Fig. 1. Results of estimation that shows relationship between joint angle and wire tension. (a) shows comparison of the ground truth angle with the estimated angle from data-driven method and the estimated angle from model-driven method; (b) and (c) each show response plot of the data-driven method and model-driven method respectively.

Human State Estimation

The first result examines kinematic system identification, which is designed to find the joint position. The overall experimental setup is depicted in Figure 2.a. Here, three markers are attached to each phalange. In addition, three markers are attached to the back of the hand, resulting in a total of 12 markers attached. Using this experimental setup and a vicon motion capture system, each joint position is obtained as shown in Figure 2 (b)–(d). Here, the position of the joints is described in terms of joint angle because human joints move when the joint angle changes. This is because human joints are not pin joints; human joints are usually called rolling contact joints. In these joints, the bone rotates along the surface, while sustaining the contact with other bones. Here, the position of the joint is expressed with respect to the marker frame, which is attached to the bone in the proximal part of the joint. For example, the position of the DIP joint is expressed with respect to the proximal phalanx.

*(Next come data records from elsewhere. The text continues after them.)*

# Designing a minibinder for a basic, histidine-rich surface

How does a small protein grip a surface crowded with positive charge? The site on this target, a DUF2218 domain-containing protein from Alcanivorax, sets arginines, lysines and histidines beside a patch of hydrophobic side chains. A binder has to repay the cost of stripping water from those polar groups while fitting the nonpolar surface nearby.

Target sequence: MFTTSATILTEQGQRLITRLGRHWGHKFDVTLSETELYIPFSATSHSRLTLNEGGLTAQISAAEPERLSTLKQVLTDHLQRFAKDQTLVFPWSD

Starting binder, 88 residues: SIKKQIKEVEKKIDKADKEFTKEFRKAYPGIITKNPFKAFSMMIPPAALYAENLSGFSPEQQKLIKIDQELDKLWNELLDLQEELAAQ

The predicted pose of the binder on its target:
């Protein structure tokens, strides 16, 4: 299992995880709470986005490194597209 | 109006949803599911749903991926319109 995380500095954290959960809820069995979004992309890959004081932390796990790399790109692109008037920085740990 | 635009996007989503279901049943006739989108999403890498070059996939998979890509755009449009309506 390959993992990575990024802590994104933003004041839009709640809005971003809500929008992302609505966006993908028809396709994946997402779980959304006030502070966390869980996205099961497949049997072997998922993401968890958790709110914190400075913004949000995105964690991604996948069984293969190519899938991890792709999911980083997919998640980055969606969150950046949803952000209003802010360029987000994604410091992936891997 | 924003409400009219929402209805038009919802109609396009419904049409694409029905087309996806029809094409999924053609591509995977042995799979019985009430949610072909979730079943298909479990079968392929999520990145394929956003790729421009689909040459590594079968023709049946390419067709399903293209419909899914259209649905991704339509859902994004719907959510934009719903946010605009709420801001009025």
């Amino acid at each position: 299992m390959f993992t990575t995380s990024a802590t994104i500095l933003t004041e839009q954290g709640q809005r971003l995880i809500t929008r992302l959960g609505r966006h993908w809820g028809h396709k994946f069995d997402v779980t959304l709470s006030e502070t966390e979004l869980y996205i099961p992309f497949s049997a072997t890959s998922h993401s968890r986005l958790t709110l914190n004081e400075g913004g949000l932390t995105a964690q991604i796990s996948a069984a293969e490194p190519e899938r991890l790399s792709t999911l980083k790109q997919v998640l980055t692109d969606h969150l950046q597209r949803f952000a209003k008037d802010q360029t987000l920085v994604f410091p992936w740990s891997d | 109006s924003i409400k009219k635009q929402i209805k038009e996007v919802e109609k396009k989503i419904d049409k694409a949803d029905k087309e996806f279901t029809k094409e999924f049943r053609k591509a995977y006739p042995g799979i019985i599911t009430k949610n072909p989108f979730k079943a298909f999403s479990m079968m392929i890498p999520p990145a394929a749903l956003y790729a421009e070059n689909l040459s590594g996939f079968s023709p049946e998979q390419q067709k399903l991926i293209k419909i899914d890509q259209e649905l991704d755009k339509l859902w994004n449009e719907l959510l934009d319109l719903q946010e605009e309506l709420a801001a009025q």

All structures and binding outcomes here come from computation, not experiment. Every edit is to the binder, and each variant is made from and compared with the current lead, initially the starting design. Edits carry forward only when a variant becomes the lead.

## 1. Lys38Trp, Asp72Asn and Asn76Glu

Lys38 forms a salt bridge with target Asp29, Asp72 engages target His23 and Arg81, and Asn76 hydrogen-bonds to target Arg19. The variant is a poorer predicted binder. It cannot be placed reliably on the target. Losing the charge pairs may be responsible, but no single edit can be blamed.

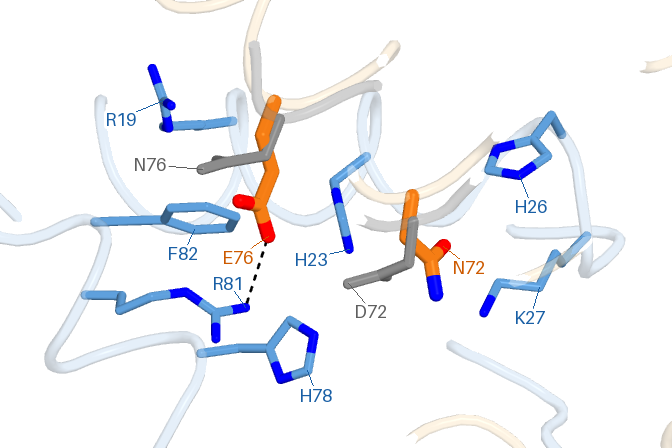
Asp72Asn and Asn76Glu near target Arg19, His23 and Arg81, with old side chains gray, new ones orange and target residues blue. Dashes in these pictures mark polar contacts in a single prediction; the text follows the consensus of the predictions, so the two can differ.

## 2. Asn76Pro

Fig. 2. Experimental results about the position of the finger joints found using a vicon motion capture system. (a) The marker position used to measure the joint position. With this marker setup, the position of the MCP, PIP, and DIP joint are measured, as shown in (b), (c), and (d). Since the joints move as the joint angle changes, the positions of the joints are expressed in terms of the angle of the joints.

In order to use the measured data in other analysis, linear regression between the joint rotation and the joint position was performed. Table 1 is the result of the linear regression with the data shown in Figure 2. The parameters in the table indicate the gradient and the y-intercept of X, Y, and Z position of each joint with respect to the rotation angles. For example, X value of MCP joint position can be expressed as −6.05 × (joint angle) + 48.78. Here, the X, Y, and Z position of MCP, PIP, and DIP joints are expressed in the Base, MCP, and PIP frame respectively (Figure 2.a). Since the joint positions have a linear relationship with the rotation angles, we can easily estimate the X, Y, and Z values by using the parameters offered in Table 1. From these joint positions, we can also estimate the length of each phalange, which is the size of the vector pointing from one joint to another, by converting all X, Y, and Z values with respect to the Base frame coordinates. Table

For the stiffness parameter estimation, we performed experiments to obtain the relationship between wire tension, wire stroke and joint angle. In order to determine the relationship, motor encoder, motion data, and loadcell data was measured simultaneously. The relationship was obtained using Gaussian Process Regression; the results are shown in Figure 3. In this figure, (a), (c) and (e) show the tendency of the joint angle along with the regression results. Here, the x axis of the graphs means the number of data; the number of data in x axis means that i-th row of the x axis is i-th data in the data set. In order to show the accuracy of estimation, the relationship between estimated angle and ground truth angle is compared as shown in Figure 3 (b),(d) and (f). As the root mean square error (RMSE) in the figures show, the proposed estimation fits well in the ground truth angle.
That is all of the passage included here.